> **EXERCISE OBJECTIVE**
For the data below, transcribe the part that opens with the line containing "## Variant 3: E75W" and closes with the line containing "Binder I18, in", exactly and with no pictures.

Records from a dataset
────────────────────
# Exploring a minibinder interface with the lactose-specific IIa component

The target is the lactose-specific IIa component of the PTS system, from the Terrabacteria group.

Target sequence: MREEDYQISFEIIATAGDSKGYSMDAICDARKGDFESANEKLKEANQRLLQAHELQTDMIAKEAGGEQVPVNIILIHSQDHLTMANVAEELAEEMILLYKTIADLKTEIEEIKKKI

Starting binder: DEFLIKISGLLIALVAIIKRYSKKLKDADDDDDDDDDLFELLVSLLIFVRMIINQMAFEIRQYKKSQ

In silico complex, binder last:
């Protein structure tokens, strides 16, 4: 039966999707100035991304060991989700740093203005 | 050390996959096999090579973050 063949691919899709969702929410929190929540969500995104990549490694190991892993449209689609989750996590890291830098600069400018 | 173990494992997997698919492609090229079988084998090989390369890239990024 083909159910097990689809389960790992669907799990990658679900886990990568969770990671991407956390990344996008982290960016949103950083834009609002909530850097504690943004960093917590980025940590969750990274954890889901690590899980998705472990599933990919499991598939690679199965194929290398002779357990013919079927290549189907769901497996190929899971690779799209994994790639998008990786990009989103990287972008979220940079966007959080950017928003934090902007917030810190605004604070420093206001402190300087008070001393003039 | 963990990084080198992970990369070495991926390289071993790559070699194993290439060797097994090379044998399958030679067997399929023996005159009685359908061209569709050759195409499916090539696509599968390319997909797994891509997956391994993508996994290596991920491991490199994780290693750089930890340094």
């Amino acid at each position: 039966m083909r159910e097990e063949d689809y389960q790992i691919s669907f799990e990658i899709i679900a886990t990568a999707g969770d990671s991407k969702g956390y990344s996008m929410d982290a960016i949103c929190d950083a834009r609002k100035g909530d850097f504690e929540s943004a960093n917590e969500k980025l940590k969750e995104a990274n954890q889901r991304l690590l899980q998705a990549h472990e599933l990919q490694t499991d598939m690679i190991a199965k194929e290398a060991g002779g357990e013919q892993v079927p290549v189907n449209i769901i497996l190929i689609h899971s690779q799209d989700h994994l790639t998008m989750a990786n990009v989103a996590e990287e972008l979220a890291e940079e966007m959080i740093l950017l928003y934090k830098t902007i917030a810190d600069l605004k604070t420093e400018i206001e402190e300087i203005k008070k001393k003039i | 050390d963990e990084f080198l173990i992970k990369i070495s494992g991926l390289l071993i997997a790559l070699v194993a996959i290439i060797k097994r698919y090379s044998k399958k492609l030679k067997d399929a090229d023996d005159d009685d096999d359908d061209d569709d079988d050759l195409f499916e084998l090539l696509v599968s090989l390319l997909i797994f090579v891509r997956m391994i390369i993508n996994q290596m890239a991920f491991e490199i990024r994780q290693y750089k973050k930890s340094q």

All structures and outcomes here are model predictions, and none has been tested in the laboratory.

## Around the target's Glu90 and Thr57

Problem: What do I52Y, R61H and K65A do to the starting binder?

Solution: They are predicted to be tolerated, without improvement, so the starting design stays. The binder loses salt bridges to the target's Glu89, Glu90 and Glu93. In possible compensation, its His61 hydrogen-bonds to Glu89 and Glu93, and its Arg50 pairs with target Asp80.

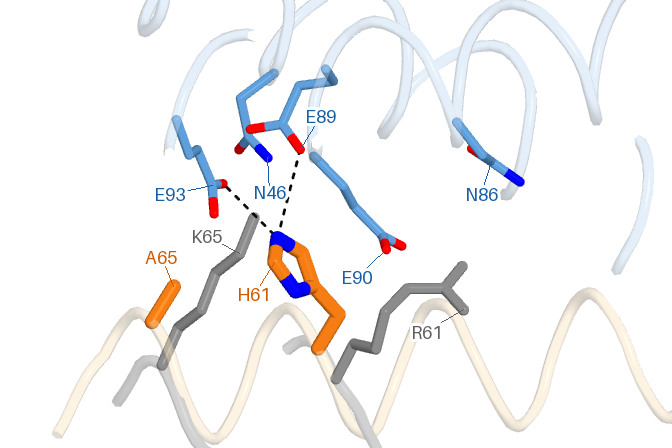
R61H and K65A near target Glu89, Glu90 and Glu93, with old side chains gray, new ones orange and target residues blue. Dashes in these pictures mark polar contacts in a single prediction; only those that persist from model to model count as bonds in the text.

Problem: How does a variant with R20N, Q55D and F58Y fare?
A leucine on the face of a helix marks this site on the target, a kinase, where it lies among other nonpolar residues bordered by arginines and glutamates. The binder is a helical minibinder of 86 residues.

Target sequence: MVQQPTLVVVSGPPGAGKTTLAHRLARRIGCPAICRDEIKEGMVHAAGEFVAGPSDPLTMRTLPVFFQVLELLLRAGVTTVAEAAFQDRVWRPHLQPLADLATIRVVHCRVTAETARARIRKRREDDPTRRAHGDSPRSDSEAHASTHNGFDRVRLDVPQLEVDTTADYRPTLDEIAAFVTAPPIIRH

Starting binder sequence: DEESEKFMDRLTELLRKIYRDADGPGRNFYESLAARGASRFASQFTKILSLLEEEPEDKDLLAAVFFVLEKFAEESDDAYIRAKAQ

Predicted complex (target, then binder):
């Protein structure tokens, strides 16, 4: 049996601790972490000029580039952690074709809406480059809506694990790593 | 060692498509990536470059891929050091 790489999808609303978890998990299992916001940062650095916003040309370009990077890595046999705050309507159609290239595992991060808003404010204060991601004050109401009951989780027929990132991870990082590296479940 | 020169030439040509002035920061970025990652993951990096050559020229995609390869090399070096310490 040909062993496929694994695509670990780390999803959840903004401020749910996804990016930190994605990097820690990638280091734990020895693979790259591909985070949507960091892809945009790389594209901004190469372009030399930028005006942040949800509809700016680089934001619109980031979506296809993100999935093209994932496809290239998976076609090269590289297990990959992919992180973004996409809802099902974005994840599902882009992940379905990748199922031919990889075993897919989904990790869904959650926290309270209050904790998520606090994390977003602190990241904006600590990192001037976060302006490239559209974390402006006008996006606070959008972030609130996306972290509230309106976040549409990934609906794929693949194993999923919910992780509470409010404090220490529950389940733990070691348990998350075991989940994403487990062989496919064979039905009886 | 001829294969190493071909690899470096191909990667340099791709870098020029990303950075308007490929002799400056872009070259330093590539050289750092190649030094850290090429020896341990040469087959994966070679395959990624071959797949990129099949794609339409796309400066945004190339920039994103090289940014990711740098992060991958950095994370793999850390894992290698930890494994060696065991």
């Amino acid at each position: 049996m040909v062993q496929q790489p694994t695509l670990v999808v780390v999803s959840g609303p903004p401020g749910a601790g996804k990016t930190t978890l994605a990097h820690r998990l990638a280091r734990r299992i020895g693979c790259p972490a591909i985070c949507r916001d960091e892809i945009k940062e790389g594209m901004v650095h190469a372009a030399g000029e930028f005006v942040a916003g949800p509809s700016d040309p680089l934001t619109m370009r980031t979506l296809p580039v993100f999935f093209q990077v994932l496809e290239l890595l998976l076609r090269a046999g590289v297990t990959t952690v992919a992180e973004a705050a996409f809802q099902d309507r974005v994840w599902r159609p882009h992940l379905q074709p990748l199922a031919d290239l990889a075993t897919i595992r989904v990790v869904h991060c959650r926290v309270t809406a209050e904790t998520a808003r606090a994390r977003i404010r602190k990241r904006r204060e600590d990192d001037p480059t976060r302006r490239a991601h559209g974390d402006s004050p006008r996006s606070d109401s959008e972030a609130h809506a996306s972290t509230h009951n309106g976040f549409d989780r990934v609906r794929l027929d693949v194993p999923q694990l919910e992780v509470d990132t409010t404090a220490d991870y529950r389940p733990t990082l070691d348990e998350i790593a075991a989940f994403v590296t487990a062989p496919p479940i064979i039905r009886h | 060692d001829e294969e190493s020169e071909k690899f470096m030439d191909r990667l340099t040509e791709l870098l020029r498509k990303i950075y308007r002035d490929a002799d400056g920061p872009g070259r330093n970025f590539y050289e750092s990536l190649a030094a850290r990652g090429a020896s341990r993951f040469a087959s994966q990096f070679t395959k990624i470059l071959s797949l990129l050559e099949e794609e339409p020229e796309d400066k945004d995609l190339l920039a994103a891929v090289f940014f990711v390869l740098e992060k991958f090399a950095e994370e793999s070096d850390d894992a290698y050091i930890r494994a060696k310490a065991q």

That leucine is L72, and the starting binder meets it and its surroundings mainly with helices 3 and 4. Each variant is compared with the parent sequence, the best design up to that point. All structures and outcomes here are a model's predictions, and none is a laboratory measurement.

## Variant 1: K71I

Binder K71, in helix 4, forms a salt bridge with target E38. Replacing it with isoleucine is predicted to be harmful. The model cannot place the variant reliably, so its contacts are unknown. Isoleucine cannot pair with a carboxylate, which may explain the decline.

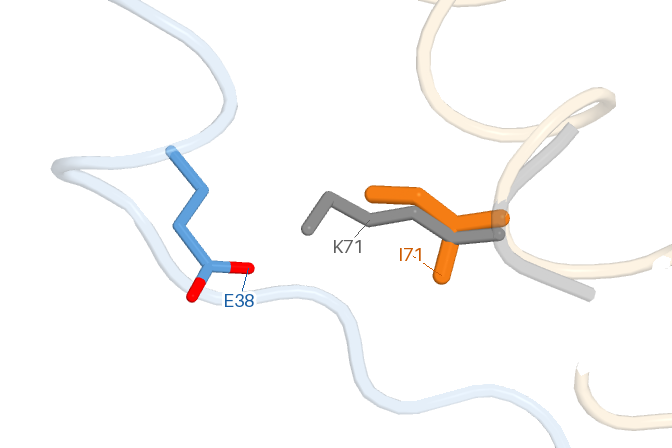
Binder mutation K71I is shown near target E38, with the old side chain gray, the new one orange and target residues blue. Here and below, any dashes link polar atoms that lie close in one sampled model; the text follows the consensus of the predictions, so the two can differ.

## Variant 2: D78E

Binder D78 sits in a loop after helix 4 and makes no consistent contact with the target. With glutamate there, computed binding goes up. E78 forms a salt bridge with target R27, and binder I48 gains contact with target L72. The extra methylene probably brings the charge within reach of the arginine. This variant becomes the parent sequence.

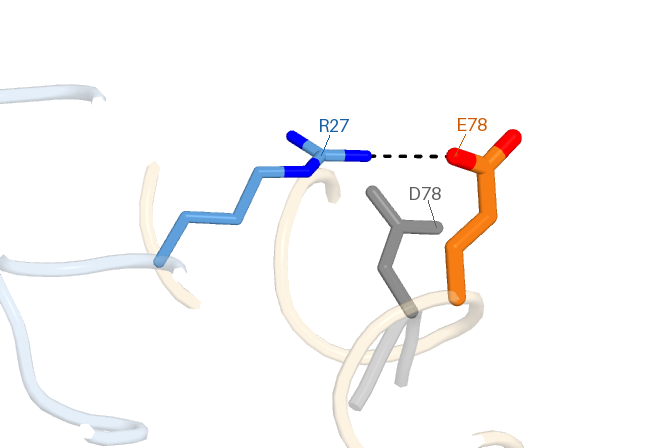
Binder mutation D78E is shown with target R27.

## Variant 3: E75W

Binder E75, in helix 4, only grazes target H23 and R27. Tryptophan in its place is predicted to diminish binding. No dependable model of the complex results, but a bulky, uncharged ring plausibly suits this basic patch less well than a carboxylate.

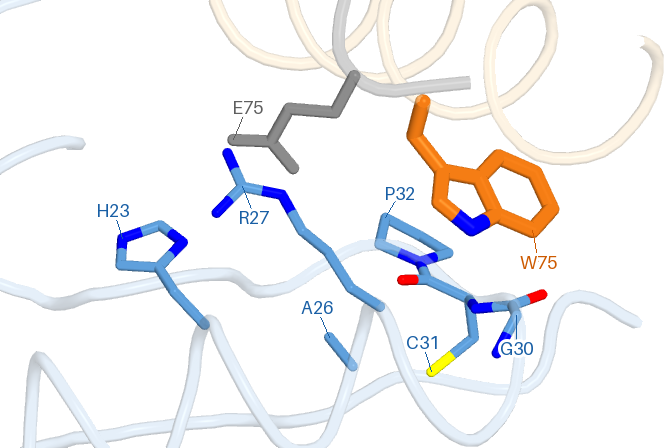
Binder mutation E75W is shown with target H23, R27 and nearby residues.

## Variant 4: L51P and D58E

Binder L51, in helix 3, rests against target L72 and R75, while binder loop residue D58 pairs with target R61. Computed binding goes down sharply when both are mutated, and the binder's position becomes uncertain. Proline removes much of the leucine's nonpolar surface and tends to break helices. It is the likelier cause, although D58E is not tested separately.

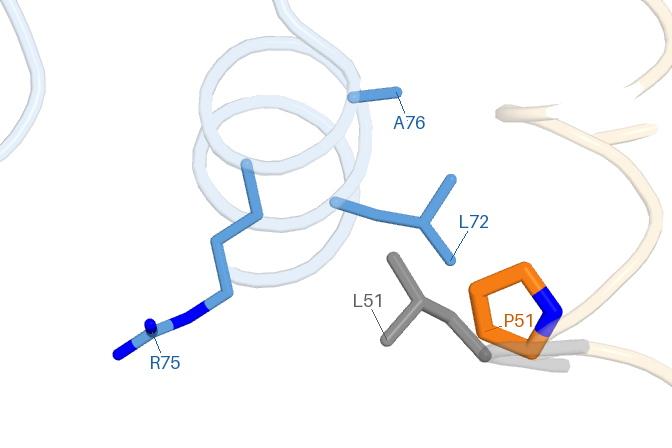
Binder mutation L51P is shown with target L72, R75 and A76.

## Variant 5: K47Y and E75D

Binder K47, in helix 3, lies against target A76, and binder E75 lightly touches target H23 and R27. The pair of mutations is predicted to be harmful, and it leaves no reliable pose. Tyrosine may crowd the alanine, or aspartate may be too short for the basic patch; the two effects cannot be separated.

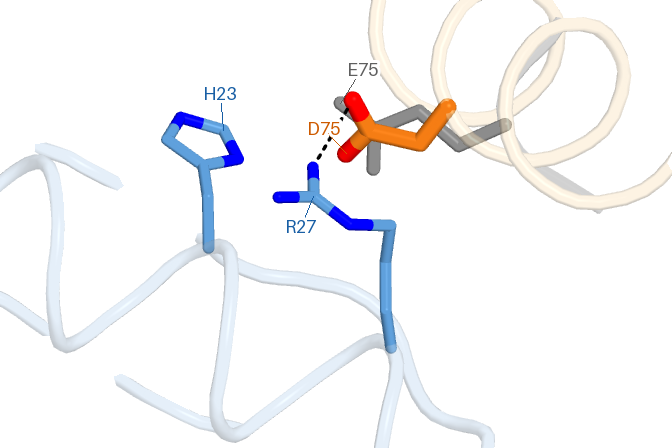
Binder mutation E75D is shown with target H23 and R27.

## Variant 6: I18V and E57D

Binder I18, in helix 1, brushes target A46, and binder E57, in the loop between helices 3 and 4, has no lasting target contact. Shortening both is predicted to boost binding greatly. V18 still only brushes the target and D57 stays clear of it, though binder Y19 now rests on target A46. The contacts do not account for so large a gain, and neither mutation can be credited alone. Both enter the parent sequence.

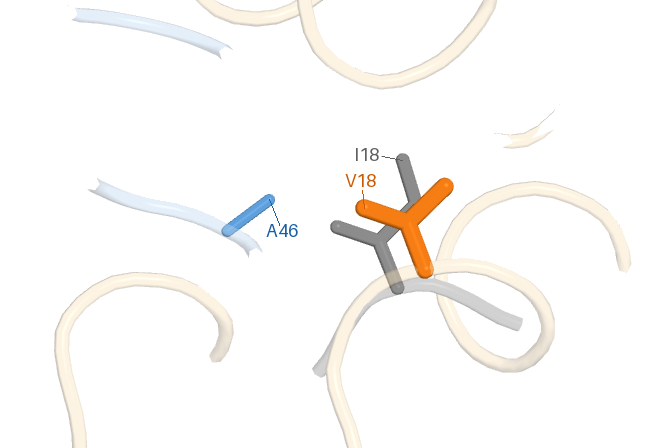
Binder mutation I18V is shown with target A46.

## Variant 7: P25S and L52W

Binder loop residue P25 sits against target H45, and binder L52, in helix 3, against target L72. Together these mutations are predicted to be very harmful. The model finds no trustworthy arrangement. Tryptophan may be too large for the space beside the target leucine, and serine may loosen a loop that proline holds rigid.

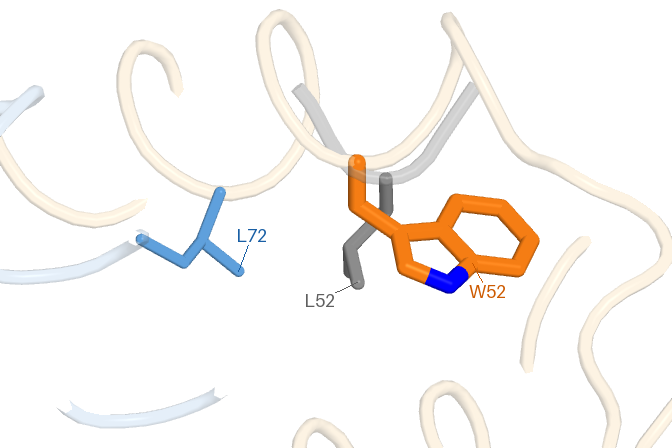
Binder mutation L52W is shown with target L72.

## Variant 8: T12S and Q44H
────────────────────
> **THE COMPLETED TASK**
## Variant 3: E75W

Binder E75, in helix 4, only grazes target H23 and R27. Tryptophan in its place is predicted to diminish binding. No dependable model of the complex results, but a bulky, uncharged ring plausibly suits this basic patch less well than a carboxylate.

Binder mutation E75W is shown with target H23, R27 and nearby residues.

## Variant 4: L51P and D58E

Binder L51, in helix 3, rests against target L72 and R75, while binder loop residue D58 pairs with target R61. Computed binding goes down sharply when both are mutated, and the binder's position becomes uncertain. Proline removes much of the leucine's nonpolar surface and tends to break helices. It is the likelier cause, although D58E is not tested separately.

Binder mutation L51P is shown with target L72, R75 and A76.

## Variant 5: K47Y and E75D

Binder K47, in helix 3, lies against target A76, and binder E75 lightly touches target H23 and R27. The pair of mutations is predicted to be harmful, and it leaves no reliable pose. Tyrosine may crowd the alanine, or aspartate may be too short for the basic patch; the two effects cannot be separated.

Binder mutation E75D is shown with target H23 and R27.

## Variant 6: I18V and E57D

Binder I18, in helix 1, brushes target A46, and binder E57, in the loop between helices 3 and 4, has no lasting target contact. Shortening both is predicted to boost binding greatly. V18 still only brushes the target and D57 stays clear of it, though binder Y19 now rests on target A46. The contacts do not account for so large a gain, and neither mutation can be credited alone. Both enter the parent sequence.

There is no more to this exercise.